How to compute the residue of a complex function with essential singularity I'm a student of mechanical engineering and I have a problem with computing residues of a complex function. I've read some useful comments in the other threads. Now I've got some ideas about essential singularity and series expansion in computing the residue. However, I still can't find the solution to my problem.
I arrived at a complex function in the process of finding a solution to a mechanical problem.
Then I had to obtain the residues to proceed to the next steps. The function has the following form:
$$f(z)=\frac{\exp(Az^N+Bz^{-N})}{z}$$
where $A$, $B$ and $N$ are real constants $(N \geq 3)$.
I want to compute the resiude at $z=0$. I wrote the Laurent series of $f$, but got an infinite sum. I do not even know if I am at the right direction.
I would be really thankful if someone could give me a hint on this and put me back in the right direction.
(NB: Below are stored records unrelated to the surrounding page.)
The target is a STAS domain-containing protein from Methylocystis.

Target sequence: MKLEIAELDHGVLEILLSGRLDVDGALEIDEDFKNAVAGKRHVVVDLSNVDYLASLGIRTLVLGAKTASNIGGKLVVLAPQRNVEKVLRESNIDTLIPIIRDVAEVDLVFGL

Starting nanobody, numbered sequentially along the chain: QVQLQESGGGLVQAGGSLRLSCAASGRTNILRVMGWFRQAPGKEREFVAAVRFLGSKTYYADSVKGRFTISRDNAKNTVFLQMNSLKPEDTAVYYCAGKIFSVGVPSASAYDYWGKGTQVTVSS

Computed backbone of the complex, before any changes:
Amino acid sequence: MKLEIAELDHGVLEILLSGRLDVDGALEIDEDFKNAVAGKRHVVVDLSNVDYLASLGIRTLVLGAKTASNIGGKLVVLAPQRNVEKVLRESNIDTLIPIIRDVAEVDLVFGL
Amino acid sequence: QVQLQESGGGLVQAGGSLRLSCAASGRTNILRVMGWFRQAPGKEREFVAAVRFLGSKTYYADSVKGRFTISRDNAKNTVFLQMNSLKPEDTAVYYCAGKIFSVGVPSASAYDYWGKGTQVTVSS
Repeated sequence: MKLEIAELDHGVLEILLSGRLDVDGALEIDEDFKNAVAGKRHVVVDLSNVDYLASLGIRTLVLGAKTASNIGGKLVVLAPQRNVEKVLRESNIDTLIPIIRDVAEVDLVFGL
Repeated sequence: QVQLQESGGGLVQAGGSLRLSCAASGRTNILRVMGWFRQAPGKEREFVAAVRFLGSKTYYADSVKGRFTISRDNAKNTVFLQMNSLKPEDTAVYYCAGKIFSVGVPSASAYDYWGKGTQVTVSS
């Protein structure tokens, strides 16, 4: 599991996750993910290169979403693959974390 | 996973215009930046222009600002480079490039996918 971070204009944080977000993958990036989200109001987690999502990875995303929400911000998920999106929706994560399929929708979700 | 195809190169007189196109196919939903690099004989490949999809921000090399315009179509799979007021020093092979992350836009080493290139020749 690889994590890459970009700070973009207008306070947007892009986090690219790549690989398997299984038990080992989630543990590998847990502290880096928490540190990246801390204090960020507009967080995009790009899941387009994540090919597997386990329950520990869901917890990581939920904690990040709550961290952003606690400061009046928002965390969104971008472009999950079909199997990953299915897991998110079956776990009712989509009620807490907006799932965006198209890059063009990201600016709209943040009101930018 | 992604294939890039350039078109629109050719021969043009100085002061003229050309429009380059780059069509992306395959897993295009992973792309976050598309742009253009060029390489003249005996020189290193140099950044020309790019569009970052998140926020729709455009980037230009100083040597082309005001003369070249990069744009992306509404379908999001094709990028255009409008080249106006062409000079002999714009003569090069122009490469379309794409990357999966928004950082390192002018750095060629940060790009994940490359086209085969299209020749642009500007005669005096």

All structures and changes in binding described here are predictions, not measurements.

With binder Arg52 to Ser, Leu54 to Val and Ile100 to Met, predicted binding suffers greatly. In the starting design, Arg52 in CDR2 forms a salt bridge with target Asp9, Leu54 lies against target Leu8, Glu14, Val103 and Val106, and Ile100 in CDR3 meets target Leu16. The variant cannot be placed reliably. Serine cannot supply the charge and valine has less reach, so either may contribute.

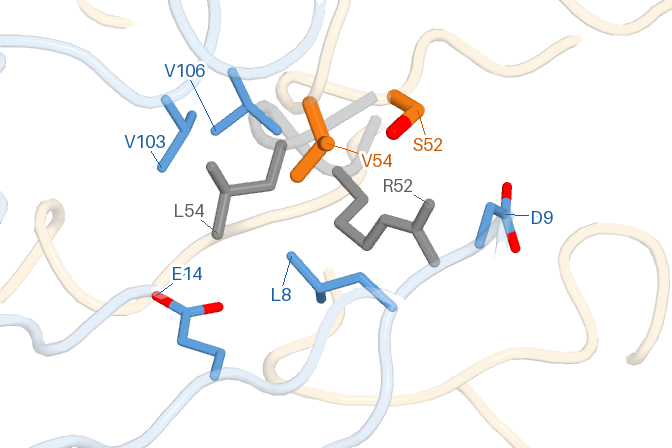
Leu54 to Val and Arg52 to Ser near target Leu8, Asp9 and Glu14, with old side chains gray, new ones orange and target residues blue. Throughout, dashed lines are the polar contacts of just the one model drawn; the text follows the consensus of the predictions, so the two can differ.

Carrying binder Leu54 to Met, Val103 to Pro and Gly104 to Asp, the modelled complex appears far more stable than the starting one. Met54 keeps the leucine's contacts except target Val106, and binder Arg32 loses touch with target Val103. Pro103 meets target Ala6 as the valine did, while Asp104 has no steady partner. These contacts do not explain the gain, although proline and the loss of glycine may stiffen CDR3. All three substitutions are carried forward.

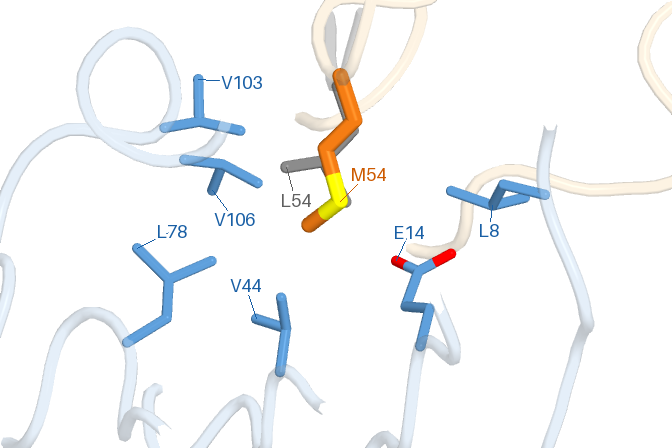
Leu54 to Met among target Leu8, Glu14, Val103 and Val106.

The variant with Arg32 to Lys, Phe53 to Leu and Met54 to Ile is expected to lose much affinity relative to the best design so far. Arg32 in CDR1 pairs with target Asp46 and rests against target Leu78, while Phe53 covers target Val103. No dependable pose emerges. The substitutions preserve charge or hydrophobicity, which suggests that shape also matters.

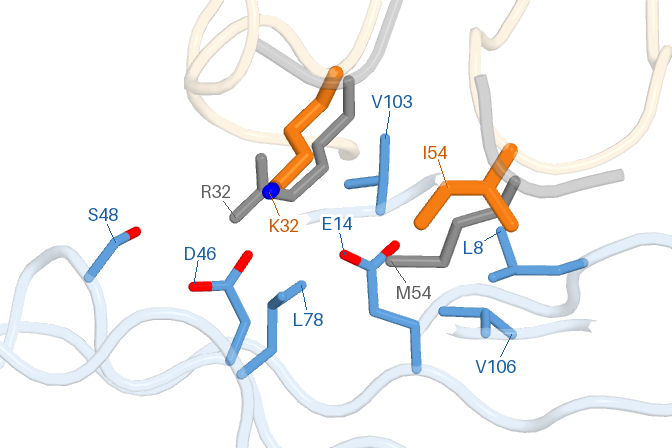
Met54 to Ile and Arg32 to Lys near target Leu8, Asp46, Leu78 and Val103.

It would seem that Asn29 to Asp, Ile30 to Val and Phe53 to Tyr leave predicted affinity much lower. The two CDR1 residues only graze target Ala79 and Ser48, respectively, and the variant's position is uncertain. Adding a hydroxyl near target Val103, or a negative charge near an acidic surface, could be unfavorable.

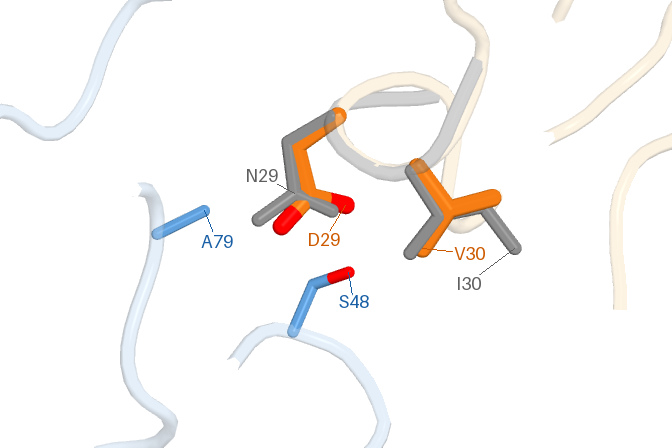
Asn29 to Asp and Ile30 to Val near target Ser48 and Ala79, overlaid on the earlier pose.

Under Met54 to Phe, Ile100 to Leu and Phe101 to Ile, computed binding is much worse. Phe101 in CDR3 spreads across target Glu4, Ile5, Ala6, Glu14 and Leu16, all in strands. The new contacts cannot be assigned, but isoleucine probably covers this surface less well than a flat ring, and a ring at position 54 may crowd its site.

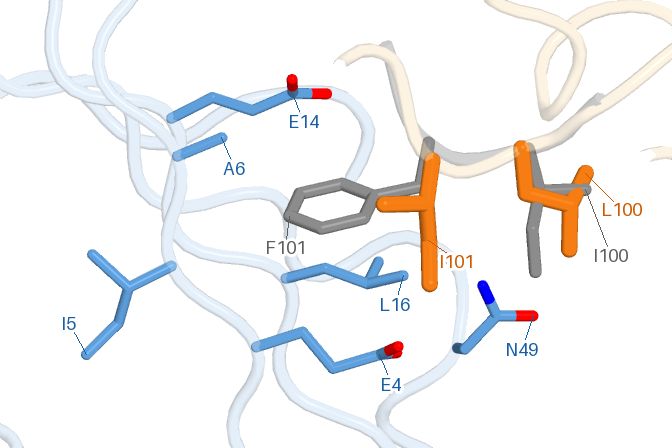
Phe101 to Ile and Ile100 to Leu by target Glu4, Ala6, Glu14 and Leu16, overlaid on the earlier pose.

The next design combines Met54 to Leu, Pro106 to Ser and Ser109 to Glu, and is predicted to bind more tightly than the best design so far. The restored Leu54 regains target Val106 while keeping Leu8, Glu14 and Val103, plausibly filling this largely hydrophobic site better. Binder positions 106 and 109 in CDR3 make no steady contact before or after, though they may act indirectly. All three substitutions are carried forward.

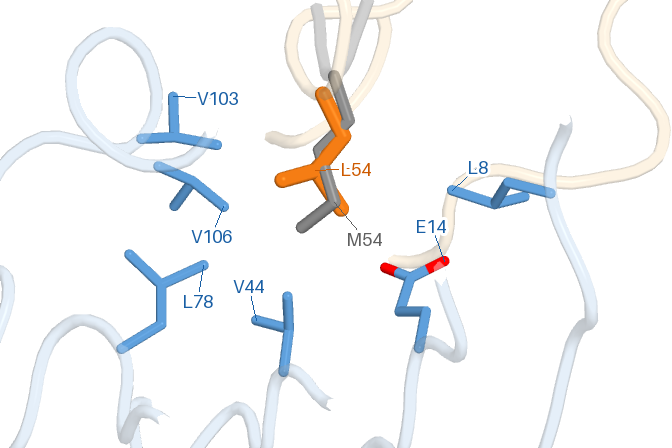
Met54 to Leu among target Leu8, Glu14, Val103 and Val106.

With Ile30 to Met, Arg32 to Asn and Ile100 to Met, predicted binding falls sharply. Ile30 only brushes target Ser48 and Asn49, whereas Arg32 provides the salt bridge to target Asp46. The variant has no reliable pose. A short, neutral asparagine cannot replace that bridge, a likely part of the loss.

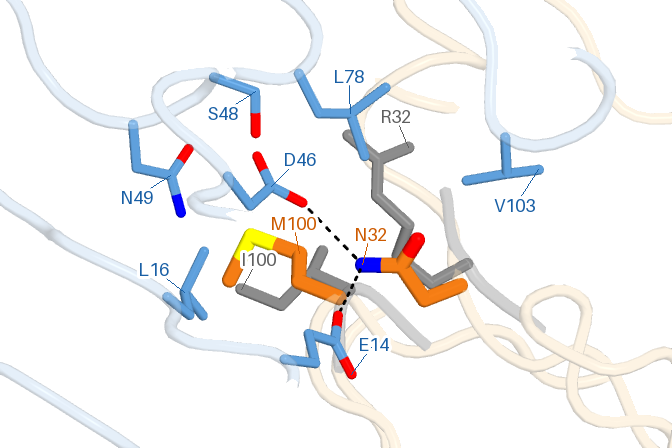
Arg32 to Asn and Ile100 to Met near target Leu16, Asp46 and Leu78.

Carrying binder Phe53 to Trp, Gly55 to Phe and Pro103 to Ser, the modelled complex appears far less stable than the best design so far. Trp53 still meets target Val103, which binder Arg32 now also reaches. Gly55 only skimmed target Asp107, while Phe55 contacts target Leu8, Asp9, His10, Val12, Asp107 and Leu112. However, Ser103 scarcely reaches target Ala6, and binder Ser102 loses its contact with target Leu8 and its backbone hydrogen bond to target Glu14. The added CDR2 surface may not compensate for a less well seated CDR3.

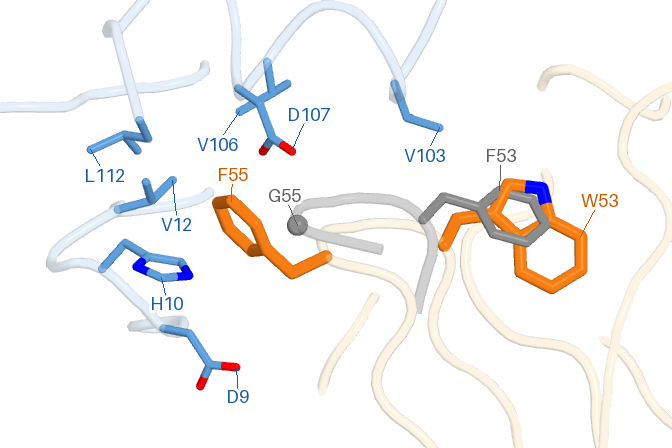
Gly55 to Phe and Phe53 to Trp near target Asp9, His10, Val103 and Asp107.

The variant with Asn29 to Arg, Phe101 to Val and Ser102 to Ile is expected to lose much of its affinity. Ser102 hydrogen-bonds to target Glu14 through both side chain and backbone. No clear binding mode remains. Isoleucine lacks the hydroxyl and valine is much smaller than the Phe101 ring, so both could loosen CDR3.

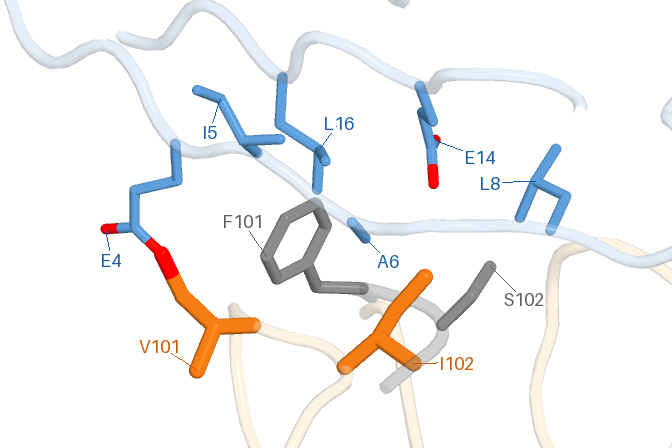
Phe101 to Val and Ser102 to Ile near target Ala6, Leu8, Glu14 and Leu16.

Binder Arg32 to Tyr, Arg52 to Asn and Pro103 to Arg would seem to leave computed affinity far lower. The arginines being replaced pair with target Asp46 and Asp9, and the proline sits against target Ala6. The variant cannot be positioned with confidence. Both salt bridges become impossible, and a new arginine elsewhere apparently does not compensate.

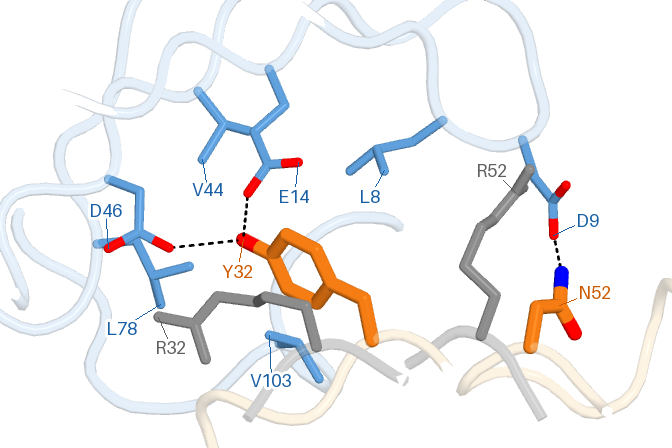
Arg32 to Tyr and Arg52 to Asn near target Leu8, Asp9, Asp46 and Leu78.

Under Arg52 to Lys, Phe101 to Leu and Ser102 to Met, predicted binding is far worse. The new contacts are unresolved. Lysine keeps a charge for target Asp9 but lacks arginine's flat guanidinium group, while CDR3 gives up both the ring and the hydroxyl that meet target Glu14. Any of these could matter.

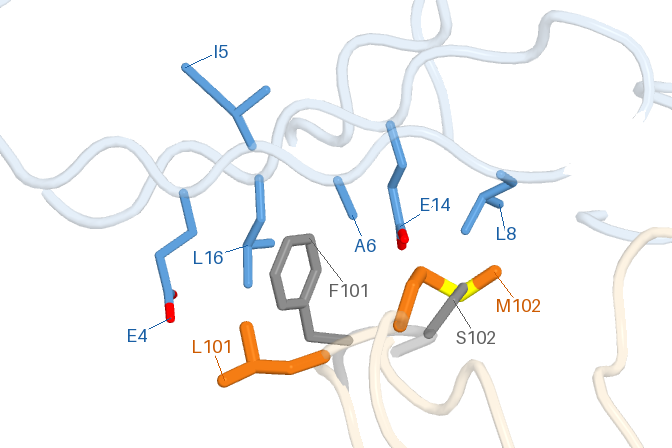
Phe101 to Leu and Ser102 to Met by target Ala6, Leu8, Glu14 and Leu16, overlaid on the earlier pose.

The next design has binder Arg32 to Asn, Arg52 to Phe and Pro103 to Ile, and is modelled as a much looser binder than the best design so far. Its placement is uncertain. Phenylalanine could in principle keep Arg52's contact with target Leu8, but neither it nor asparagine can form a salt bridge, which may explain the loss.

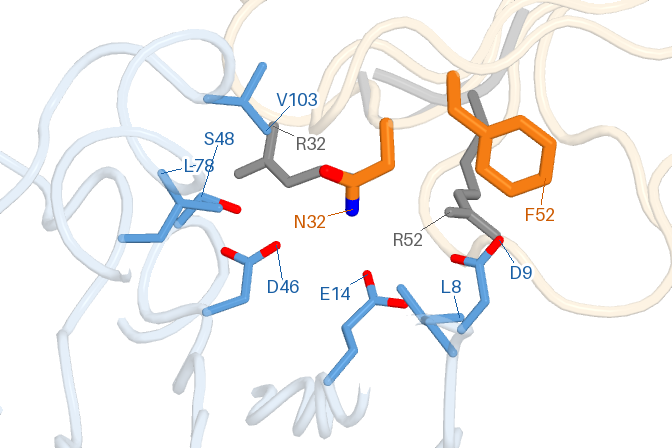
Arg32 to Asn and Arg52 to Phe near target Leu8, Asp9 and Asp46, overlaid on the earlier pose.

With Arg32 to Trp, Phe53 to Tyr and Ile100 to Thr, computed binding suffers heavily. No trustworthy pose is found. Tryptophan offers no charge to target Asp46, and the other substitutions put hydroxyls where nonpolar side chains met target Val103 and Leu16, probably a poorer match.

 A: From each even term in the exponential series, you get one contribution where the positive and negative powers of $z$ cancel out. This is the middle term of the binomial expansion, and to get the coefficient $a_{-1}$ in the Laurent series you need to sum this over all even terms, which leads to
$$a_{-1}=\sum_{k=0}^\infty\frac1{(2k)!}\binom{2k}{k}A^kB^k=\sum_{k=0}^\infty\frac{(AB)^k}{k!^2}\;.$$
A: I'm assuming $N$ is an integer here to avoid issues with branches of the logarithm.
Note that $\exp(Az^N) = \sum_{m=0}^{\infty} {A^mz^{mN} \over m!}$ and $\exp(Bz^{-N}) = \sum_{m=0}^{\infty} {B^mz^{-mN} \over m!}$, so that $\exp(Az^N + Bz^{-N})$ is the product of these two series, and ${\displaystyle{\exp(Az^N + Bz^{-N}) \over z}}$ is the product of these two series divided by $z$.
The residue at $z = 0$ will be the cofficient of the ${1 \over z}$ term in this product divided by $z$, or in other words the constant term in the product. A constant term is obtained in the multiplication when you multiply a term ${A^mz^{mN} \over m!}$ by a term ${B^mz^{-mN} \over m!}$ (with the same $m$). So the constant term in the overall product is the sum of these, that is, $\sum_{m=0}^{\infty} {(AB)^m \over (m!)^2}$ and this will be your residue.